Atrial fibrillation is a frequent disturbance of the cardiac rhythm, occurring in 1-2% of the population. This arrhythmia is associated with significant morbidity and mortality (heart failure, stroke). Atrial fibrillation has multiple etiologies (e.g., hypertension, heart disease, diabetes, hyperthyroidism, etc) that present a diagnostic and therapeutic challenge. One important pathophysiological mechanism underlying atrial fibrillation is “cardiac remodeling“, a process characterized by changes in electrical and structural properties of atrial tissue in response to heart disease. Structural remodeling involves the activation of fibroblasts, which, by excess synthesis of extracellular matrix, disrupt the normal atrial tissue architecture and alter its electrophysiological properties, thus contributing to the self-perpetuation of atrial fibrillation.

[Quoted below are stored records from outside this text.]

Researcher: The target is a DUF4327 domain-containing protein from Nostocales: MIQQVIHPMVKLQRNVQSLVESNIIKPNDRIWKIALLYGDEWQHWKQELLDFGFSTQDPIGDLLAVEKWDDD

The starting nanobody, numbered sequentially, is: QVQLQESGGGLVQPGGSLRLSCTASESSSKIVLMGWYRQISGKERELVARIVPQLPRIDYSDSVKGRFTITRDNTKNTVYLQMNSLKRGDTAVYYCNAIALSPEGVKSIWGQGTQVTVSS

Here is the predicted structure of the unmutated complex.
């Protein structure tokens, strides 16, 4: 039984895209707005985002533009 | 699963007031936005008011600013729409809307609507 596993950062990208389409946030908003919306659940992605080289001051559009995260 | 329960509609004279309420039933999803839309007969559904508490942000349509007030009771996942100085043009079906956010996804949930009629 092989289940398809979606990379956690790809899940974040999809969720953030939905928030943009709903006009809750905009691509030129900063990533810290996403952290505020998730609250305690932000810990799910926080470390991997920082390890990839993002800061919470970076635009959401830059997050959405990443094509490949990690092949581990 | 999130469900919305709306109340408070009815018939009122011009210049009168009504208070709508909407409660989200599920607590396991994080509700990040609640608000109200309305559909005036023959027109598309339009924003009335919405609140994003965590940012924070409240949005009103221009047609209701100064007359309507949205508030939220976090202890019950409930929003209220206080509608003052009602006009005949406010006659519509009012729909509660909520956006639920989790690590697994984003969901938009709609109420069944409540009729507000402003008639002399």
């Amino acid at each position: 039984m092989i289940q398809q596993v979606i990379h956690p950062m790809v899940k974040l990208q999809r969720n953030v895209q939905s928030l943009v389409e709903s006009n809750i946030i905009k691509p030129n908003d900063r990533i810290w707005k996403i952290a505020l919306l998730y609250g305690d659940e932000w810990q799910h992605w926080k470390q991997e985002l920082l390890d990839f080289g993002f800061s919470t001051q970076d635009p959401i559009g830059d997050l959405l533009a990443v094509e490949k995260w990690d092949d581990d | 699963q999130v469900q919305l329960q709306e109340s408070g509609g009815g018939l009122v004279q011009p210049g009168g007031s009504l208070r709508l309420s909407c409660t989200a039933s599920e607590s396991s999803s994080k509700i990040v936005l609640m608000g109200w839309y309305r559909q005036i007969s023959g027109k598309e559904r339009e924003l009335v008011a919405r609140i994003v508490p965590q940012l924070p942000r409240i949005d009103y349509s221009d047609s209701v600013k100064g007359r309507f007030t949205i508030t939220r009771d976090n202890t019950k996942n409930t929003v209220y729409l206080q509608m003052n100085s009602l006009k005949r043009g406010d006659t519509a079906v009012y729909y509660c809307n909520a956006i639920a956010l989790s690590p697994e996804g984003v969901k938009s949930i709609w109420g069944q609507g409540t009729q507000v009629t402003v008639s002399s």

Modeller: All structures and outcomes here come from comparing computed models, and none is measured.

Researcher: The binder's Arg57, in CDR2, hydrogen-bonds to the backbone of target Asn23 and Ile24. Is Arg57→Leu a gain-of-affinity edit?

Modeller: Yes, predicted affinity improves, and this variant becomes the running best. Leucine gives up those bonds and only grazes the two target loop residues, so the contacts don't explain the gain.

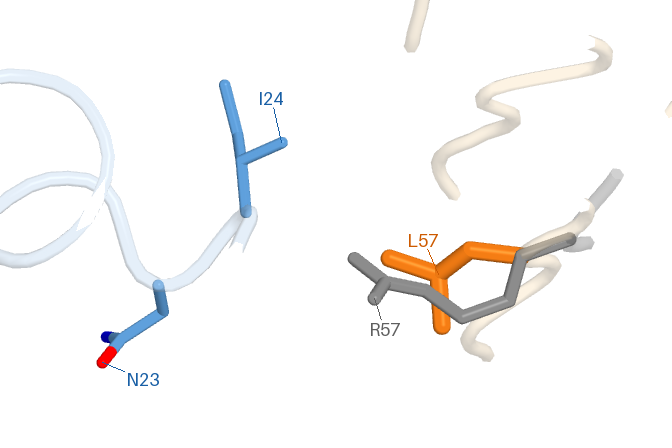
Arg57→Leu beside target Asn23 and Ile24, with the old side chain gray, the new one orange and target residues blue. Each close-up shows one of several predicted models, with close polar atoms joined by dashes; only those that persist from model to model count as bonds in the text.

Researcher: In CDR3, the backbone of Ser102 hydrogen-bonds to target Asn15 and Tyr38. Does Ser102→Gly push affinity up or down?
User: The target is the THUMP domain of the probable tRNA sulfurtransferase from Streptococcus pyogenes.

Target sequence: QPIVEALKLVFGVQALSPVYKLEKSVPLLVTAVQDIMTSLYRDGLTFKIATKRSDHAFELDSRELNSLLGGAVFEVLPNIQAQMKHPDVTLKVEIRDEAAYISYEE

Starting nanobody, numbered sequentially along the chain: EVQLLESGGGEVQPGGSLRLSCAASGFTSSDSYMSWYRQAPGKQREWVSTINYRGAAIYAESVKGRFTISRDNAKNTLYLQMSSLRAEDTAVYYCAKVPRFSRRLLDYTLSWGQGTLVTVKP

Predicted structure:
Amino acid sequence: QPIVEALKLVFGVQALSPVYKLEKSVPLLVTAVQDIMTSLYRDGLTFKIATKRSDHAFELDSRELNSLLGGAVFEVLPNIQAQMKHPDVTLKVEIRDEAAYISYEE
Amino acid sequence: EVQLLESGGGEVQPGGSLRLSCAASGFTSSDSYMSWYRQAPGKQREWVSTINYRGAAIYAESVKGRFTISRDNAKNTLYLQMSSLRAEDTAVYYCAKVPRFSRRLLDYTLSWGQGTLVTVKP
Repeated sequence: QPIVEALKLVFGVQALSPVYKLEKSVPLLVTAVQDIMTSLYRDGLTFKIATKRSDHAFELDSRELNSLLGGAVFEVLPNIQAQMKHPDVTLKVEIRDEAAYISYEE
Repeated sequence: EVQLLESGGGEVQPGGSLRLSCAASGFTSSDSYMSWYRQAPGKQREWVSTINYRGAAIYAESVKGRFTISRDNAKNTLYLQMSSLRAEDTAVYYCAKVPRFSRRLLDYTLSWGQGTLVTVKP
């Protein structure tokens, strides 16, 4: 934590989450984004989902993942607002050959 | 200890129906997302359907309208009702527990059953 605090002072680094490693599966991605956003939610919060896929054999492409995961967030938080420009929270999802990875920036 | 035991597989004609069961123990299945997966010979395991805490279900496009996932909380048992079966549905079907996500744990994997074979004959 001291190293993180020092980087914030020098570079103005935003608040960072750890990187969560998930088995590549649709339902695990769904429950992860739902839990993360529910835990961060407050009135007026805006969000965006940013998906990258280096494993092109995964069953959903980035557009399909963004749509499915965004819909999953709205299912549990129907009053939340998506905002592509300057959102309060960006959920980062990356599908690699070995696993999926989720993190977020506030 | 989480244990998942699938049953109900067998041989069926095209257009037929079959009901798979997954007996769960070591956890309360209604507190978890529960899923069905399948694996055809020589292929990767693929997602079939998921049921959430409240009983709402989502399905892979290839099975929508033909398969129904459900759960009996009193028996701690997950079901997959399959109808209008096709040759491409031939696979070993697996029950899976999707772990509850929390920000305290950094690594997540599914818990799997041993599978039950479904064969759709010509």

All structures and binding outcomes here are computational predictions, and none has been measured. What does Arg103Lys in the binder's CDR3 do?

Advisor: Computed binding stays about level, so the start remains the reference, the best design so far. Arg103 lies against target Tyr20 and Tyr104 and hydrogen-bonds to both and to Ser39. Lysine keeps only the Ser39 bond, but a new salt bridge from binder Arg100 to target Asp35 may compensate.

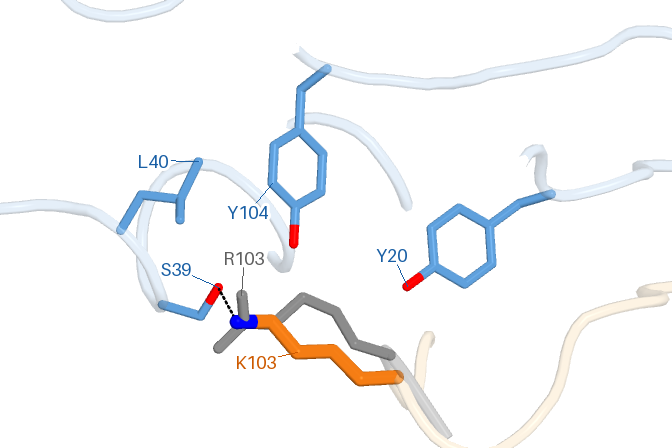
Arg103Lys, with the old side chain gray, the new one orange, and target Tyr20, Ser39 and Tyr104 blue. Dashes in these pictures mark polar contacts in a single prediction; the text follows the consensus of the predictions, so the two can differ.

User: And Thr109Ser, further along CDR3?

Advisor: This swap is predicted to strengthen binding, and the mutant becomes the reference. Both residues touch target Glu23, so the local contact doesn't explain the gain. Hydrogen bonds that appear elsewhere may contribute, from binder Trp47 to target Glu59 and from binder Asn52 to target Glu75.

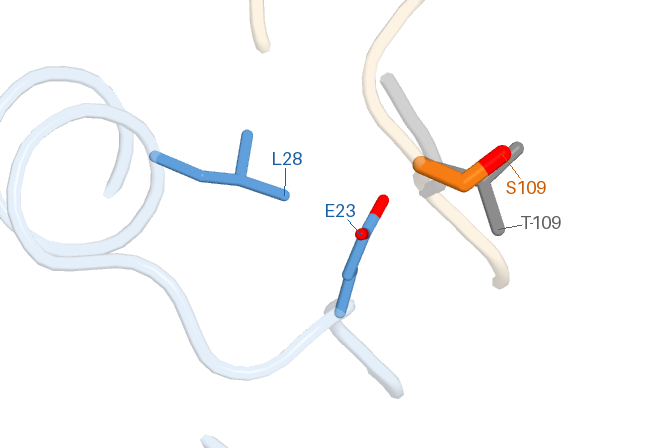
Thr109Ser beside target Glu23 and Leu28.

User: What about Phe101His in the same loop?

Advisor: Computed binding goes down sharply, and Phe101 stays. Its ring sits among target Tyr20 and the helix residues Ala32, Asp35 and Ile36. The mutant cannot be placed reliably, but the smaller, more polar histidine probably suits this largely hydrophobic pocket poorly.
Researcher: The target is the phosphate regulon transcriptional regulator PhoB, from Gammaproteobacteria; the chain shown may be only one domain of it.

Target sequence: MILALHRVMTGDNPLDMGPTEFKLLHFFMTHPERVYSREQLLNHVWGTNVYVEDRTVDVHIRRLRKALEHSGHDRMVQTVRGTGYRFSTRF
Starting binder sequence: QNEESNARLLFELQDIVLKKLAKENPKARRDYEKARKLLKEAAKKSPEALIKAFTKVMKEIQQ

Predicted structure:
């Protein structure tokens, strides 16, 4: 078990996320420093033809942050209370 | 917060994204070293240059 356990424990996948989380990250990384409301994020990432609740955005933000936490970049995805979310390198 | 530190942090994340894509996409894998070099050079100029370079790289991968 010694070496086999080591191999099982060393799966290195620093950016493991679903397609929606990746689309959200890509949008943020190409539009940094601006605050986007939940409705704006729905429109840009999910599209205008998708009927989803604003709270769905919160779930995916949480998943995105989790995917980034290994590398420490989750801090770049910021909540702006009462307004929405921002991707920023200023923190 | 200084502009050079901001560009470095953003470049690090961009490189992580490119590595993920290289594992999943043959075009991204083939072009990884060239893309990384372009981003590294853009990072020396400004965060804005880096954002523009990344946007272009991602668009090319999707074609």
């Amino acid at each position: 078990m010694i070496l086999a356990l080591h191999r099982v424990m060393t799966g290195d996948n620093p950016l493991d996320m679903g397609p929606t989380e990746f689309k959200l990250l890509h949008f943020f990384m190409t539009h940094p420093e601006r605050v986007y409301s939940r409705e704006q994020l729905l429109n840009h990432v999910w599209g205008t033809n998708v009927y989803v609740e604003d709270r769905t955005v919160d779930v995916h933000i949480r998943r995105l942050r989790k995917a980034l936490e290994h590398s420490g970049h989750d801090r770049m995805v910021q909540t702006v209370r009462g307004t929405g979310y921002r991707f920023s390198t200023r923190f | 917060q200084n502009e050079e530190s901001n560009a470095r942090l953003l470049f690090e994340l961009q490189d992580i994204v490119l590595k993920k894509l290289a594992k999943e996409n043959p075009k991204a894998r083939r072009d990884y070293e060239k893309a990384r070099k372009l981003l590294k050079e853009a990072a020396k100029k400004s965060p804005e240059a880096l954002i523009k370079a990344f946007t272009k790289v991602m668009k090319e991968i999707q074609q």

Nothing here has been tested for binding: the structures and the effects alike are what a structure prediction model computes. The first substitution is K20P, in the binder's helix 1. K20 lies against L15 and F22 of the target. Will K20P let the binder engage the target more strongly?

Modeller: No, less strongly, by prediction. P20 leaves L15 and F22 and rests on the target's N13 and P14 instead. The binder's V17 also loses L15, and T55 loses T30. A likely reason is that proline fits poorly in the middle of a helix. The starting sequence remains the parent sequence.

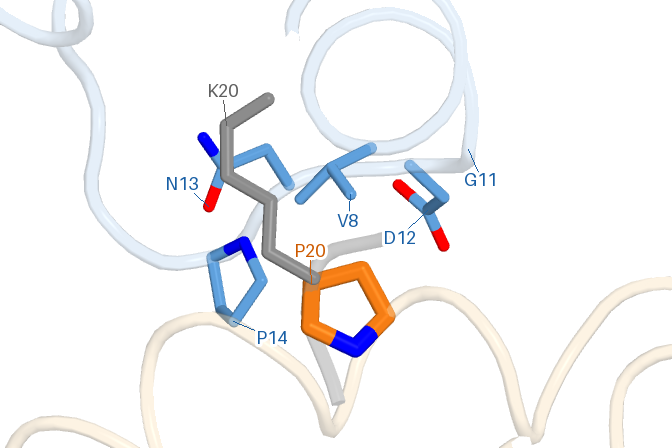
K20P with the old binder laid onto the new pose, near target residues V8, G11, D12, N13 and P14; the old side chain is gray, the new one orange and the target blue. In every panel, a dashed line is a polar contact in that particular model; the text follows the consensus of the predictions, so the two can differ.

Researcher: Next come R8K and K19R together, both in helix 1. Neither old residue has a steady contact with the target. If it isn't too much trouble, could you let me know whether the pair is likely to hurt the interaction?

In our laboratory, electrophysiological properties of cardiac cells and myo/fibroblasts are assessed experimentally and conduction characteristics are investigated using state-of-the art methods in engineered tissue models consisting of cultures of cardiac cells and myo/fibroblasts. In collaboration with researchers conducting the experiments, the principal aim of the candidate will be to develop computer simulation models based on experimental data permitting to investigate arrhythmogenic mechanisms in detail (slow conduction, conduction block, ectopic activity), to identify the changes in the cellular structure of diseased atria that precipitate fibrillation, and ultimately to test, in-silico, new therapeutic strategies to counteract atrial fibrillation.
The project is supported by the Bern chapter of the European Network for Translational Research in Atrial Fibrillation (EUTRAF), funded by the Commission of the European Union under the FP7 framework. The integration into the EUTRAF consortium and the presence of other cardiac electrophysiology research groups in the department provide multiple opportunities for collaborations and scientific exchange.
Doctoral degree in a scientific discipline pertaining to the project (life sciences, biomedical sciences, engineering, applied physics).
Knowledge in mathematics and experience with computer programming (e.g., Matlab, C/C++) as well as motivation to apply skills to the analysis of experimental data and the development of computer models in cardiovascular sciences is an advantage.
Entrance upon: The position is open immediately.
Duration: 3 years
Salary at the postdoctoral level according to the guidelines of the Swiss National Science Foundation.